• _Work instructions_: The response must consist of the lines below from the one with "Consultant: Everything I" through the one with "Consultant: It is predicted to be neutral, so", exactly as they appear and with both ends kept.

Exercise input: Begin

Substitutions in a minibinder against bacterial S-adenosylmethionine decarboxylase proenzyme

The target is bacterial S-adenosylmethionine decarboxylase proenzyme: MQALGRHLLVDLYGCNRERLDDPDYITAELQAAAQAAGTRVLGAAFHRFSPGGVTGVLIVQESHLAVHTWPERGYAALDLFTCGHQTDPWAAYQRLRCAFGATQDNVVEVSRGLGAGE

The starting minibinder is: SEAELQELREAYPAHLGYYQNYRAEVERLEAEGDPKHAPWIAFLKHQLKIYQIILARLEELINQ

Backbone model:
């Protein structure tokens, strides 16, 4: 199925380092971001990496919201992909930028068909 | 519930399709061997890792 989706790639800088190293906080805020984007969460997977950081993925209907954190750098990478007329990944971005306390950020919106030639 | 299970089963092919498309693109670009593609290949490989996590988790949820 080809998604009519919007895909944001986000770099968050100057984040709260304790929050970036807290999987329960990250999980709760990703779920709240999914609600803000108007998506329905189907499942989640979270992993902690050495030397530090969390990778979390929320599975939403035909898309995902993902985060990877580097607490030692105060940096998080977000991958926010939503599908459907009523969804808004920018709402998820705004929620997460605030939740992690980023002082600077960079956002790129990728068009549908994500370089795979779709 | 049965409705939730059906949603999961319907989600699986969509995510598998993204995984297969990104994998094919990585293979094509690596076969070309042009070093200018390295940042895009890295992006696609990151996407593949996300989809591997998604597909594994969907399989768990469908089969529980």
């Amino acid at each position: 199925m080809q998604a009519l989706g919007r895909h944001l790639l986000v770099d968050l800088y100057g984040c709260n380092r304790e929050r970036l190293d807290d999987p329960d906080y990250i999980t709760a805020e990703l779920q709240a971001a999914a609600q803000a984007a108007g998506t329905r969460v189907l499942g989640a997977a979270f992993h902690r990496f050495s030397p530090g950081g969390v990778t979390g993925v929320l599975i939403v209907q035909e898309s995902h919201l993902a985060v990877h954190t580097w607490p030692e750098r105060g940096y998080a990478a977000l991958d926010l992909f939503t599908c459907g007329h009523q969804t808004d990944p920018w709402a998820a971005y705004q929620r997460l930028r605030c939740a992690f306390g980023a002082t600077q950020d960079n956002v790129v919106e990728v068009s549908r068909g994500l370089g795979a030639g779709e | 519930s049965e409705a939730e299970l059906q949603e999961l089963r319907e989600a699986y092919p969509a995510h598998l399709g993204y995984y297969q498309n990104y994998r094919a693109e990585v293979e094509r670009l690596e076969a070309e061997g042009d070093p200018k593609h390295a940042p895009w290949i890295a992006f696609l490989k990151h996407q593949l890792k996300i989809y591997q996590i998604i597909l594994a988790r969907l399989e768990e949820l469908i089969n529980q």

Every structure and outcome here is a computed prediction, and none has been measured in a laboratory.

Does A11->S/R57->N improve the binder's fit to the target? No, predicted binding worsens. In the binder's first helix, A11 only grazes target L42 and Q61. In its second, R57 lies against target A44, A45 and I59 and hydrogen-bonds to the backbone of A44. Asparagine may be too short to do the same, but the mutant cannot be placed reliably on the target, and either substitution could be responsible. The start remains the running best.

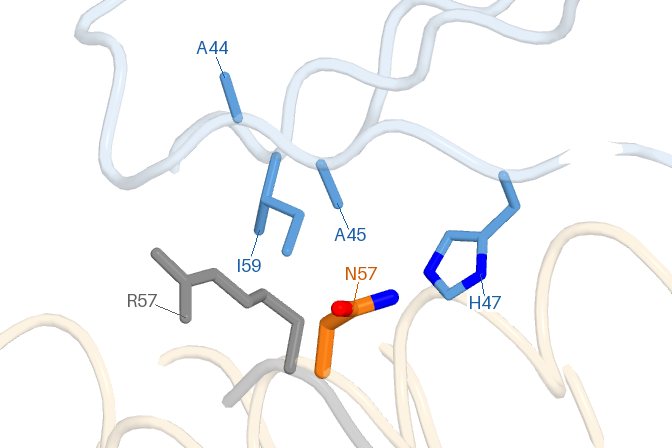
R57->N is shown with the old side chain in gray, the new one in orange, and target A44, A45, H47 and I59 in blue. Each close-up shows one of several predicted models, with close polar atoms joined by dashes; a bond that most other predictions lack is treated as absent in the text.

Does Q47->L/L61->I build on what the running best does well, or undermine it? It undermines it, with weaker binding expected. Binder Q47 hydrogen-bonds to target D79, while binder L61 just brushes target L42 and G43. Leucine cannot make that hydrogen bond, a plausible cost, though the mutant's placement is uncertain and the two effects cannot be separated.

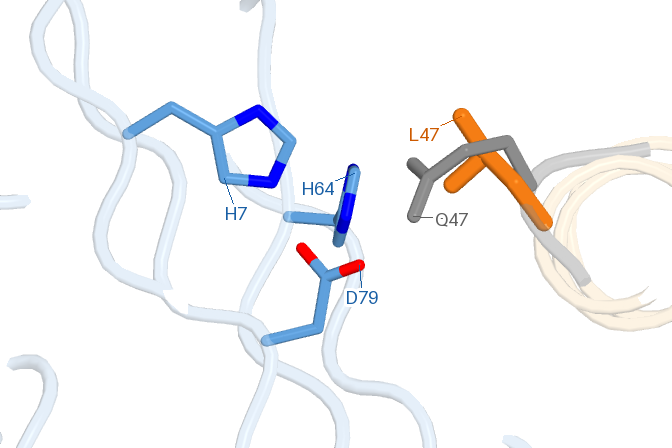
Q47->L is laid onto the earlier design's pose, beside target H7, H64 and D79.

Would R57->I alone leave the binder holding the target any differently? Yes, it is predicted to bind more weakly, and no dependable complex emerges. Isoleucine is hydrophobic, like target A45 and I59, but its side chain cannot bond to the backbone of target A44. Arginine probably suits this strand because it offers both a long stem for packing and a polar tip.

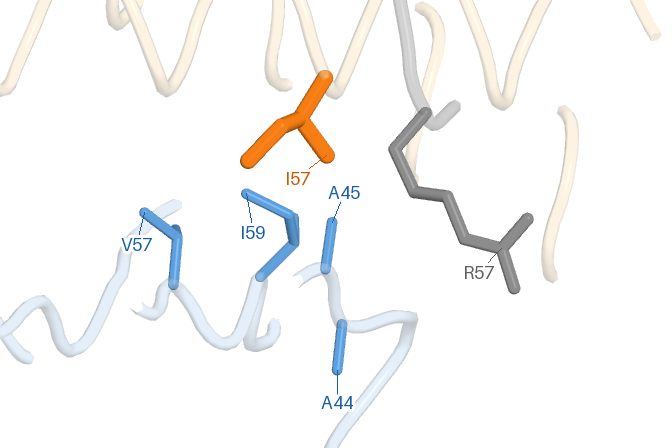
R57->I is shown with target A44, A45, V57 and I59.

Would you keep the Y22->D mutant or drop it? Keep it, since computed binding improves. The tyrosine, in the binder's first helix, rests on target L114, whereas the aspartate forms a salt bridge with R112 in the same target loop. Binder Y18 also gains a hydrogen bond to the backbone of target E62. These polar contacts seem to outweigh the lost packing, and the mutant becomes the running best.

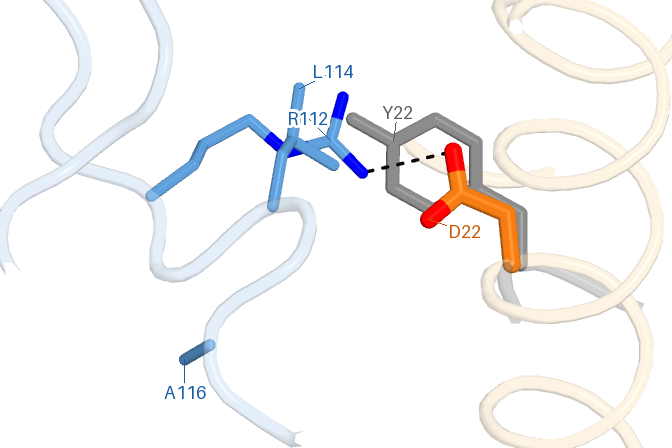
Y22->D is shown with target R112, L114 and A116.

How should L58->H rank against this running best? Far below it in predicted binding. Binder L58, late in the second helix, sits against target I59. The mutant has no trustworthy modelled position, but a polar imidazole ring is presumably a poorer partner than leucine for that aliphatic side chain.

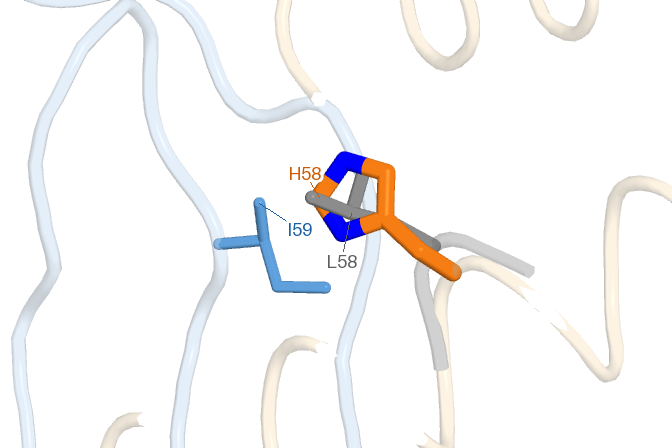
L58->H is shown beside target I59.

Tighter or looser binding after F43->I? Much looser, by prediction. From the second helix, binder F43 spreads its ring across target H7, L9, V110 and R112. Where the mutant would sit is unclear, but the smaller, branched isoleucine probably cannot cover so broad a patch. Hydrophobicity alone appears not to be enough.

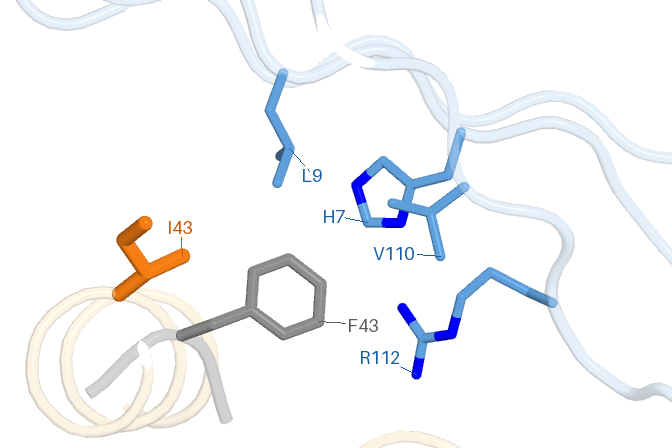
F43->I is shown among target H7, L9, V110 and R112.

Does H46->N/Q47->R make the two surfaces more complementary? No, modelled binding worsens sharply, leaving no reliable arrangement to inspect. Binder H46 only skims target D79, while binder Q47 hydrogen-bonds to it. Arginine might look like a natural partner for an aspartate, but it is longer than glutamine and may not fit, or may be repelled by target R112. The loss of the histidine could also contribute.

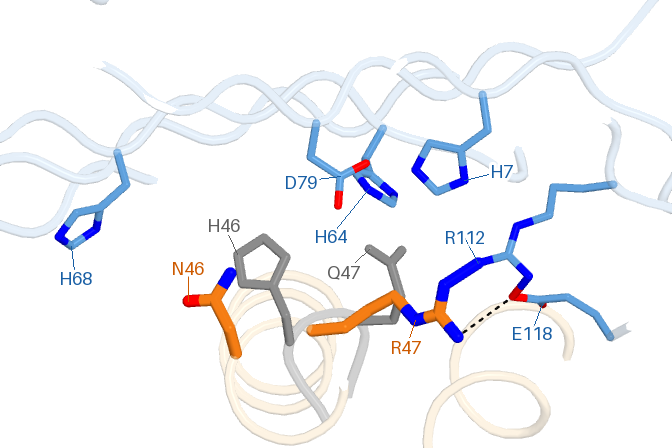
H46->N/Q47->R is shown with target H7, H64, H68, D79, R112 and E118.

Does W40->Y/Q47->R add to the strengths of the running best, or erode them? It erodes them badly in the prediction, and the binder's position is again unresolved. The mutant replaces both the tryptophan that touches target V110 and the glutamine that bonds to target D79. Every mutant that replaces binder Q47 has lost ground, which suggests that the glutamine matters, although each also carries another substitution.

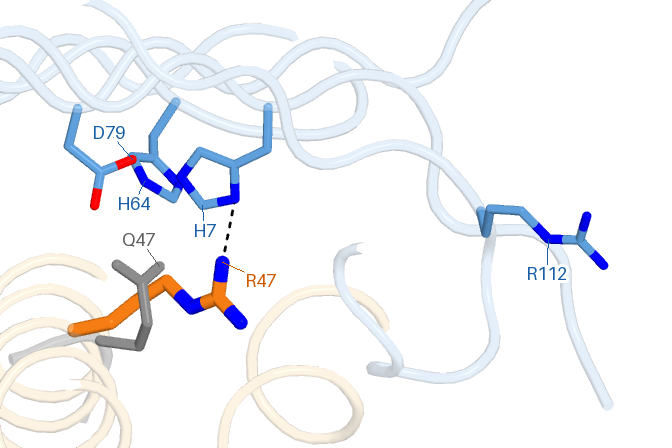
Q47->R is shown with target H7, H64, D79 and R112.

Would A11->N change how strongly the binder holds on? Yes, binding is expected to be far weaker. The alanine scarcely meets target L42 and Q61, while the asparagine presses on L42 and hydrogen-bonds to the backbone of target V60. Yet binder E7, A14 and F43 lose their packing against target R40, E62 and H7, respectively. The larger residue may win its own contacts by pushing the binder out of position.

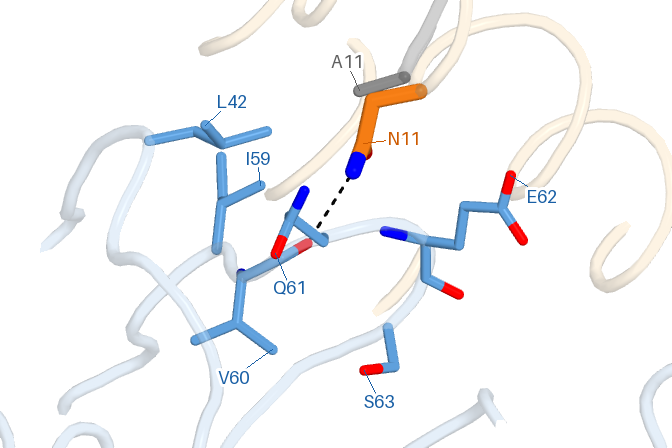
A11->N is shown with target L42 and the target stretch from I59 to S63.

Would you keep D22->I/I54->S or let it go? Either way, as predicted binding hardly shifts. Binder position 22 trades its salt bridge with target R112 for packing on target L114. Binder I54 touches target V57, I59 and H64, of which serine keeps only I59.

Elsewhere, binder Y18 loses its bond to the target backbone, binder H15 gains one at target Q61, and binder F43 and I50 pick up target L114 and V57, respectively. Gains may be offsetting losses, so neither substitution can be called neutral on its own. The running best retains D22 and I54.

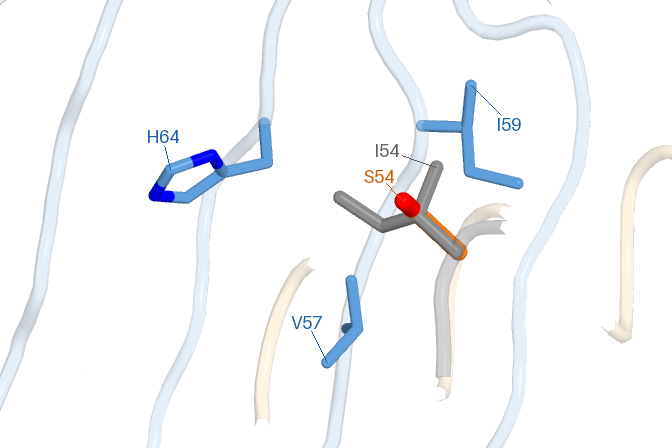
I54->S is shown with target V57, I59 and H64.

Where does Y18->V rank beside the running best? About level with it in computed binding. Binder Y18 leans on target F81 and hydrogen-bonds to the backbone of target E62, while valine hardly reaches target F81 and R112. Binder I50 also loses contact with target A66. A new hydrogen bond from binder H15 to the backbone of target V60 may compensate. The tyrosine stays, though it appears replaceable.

Exercise input: End
Exercise input: Begin

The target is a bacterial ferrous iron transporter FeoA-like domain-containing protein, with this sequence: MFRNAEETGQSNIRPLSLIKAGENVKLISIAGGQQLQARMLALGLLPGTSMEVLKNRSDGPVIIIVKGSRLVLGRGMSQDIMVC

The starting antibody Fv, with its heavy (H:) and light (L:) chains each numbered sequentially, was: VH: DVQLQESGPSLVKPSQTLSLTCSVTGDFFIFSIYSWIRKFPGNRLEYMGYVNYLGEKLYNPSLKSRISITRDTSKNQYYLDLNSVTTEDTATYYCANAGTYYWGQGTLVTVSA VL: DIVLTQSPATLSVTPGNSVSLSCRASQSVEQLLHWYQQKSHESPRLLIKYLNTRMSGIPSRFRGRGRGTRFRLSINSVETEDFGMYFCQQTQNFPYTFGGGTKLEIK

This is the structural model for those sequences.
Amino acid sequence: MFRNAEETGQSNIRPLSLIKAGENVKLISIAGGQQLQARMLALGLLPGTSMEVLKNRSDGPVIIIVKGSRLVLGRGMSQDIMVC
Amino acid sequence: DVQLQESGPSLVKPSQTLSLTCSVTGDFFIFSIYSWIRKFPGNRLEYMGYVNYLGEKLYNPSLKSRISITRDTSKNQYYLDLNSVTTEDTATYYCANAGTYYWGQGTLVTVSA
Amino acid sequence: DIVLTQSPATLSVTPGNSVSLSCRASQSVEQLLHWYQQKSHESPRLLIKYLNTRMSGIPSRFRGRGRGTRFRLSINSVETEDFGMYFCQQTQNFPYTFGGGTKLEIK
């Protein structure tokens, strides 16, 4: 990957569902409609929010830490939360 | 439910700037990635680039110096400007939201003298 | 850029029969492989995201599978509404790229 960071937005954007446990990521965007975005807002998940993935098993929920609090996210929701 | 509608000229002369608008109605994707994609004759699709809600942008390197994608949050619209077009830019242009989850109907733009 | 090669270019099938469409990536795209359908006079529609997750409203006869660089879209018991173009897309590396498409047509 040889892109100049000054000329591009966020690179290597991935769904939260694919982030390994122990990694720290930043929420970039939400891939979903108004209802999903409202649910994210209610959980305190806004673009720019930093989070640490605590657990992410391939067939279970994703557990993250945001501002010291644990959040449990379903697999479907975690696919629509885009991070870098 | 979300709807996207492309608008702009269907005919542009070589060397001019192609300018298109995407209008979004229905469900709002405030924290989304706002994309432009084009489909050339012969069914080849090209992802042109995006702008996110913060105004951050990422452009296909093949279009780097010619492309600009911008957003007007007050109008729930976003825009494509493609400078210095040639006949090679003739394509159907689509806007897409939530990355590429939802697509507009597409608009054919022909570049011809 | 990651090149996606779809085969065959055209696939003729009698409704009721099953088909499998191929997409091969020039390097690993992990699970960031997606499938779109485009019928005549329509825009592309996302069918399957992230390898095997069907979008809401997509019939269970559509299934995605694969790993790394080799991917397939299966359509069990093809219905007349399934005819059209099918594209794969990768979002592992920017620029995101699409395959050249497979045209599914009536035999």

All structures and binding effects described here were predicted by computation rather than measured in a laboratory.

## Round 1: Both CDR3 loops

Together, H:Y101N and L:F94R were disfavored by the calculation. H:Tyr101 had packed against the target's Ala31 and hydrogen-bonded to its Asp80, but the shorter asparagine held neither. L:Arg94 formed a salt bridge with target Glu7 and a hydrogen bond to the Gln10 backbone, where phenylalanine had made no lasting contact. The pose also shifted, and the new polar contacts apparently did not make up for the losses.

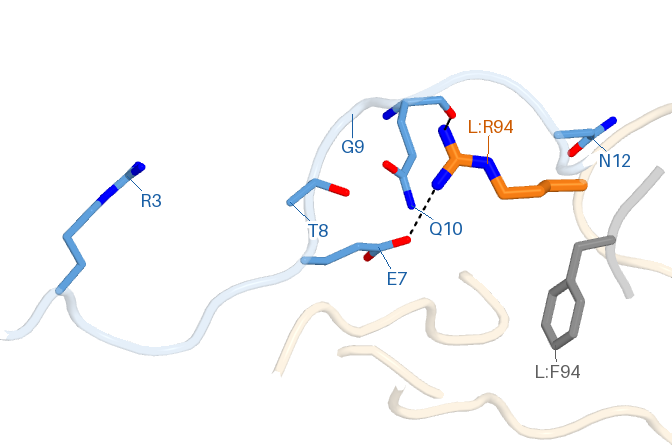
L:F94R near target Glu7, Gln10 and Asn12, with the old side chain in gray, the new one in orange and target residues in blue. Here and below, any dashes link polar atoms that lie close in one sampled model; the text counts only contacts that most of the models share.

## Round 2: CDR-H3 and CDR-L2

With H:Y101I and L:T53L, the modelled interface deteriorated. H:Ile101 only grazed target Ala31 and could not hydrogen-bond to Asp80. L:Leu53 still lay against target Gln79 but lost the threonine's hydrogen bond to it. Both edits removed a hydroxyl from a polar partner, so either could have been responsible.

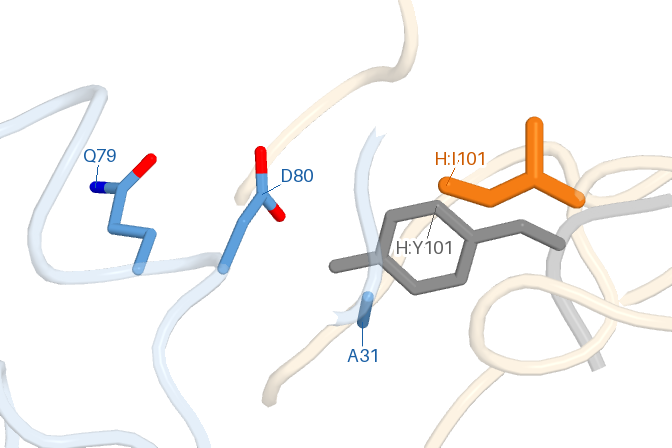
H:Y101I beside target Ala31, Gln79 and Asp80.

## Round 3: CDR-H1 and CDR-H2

Exercise input: End
Exercise input: Begin

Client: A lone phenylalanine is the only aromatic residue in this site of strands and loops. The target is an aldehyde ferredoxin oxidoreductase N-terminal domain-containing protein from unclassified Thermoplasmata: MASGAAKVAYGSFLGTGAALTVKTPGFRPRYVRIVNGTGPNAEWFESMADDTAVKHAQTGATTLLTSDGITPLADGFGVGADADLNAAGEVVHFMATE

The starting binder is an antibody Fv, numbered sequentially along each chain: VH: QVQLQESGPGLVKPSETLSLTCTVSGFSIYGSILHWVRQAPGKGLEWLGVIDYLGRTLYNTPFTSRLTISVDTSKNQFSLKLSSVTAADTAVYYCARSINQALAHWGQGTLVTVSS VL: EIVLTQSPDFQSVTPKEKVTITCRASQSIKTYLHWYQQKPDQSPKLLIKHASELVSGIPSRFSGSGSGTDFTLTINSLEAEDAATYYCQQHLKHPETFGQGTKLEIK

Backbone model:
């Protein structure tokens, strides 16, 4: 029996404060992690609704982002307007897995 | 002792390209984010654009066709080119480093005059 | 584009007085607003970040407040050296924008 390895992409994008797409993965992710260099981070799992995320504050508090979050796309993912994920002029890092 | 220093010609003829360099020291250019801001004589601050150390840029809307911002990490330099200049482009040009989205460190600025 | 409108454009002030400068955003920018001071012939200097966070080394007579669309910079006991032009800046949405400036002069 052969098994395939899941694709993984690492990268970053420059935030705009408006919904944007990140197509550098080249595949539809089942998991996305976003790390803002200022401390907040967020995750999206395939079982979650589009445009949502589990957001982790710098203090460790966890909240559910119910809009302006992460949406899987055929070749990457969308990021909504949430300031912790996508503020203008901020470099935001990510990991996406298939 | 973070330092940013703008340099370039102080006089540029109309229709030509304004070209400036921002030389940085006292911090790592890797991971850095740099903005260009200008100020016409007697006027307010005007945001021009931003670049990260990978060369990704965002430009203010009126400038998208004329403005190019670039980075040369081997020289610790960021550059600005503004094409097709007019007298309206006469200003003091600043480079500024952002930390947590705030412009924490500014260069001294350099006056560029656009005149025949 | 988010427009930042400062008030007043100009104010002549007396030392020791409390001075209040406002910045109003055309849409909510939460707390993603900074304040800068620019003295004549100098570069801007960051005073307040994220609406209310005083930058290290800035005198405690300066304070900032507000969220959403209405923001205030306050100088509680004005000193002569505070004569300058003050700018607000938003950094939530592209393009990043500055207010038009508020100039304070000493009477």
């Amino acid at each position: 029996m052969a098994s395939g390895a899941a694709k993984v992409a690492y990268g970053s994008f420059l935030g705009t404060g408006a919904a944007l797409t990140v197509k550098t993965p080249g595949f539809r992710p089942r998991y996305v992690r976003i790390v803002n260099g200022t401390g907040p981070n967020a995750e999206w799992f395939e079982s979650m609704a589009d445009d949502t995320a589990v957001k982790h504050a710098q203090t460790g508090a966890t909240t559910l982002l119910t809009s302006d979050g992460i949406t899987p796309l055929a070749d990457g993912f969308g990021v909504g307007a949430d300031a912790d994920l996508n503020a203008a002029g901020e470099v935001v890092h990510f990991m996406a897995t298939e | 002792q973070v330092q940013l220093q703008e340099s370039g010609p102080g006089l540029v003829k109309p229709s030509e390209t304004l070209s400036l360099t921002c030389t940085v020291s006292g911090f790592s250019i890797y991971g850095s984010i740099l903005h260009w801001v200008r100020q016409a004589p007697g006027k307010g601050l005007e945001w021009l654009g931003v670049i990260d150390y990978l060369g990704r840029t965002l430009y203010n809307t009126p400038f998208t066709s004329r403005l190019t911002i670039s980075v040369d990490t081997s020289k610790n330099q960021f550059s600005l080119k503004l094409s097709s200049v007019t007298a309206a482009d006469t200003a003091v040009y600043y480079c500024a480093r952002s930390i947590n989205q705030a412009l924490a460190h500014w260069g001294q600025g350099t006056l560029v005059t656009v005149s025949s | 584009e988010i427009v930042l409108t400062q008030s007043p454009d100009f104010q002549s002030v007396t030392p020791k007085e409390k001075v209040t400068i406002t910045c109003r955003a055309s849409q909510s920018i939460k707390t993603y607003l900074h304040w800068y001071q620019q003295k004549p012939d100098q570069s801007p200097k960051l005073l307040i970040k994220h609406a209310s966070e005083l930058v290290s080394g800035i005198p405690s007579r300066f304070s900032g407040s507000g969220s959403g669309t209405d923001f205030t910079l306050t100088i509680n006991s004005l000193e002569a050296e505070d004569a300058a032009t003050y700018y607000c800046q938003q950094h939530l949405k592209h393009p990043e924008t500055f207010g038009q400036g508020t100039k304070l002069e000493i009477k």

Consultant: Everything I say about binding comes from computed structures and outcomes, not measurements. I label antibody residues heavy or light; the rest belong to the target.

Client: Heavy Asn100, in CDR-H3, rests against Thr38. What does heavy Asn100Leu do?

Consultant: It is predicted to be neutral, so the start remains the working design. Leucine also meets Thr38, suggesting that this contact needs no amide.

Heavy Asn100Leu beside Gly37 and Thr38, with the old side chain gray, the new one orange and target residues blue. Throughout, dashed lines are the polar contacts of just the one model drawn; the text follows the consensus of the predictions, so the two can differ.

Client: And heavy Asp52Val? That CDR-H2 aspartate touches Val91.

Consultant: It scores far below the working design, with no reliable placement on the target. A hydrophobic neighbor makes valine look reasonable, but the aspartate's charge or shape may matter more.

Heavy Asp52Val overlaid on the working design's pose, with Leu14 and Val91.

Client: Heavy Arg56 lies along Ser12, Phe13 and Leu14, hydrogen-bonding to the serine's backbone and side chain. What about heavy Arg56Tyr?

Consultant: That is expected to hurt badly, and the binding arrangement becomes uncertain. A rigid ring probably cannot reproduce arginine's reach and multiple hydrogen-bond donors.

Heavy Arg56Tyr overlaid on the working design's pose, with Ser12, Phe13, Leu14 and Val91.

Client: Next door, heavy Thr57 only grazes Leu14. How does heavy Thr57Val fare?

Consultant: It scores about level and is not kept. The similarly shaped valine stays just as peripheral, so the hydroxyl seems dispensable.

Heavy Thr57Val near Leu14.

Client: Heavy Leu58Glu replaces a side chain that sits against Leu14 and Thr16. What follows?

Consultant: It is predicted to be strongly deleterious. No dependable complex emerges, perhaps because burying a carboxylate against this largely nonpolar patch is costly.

Exercise input: End

• _Answer section_:
Consultant: Everything I say about binding comes from computed structures and outcomes, not measurements. I label antibody residues heavy or light; the rest belong to the target.

Client: Heavy Asn100, in CDR-H3, rests against Thr38. What does heavy Asn100Leu do?

Consultant: It is predicted to be neutral, so the start remains the working design. Leucine also meets Thr38, suggesting that this contact needs no amide.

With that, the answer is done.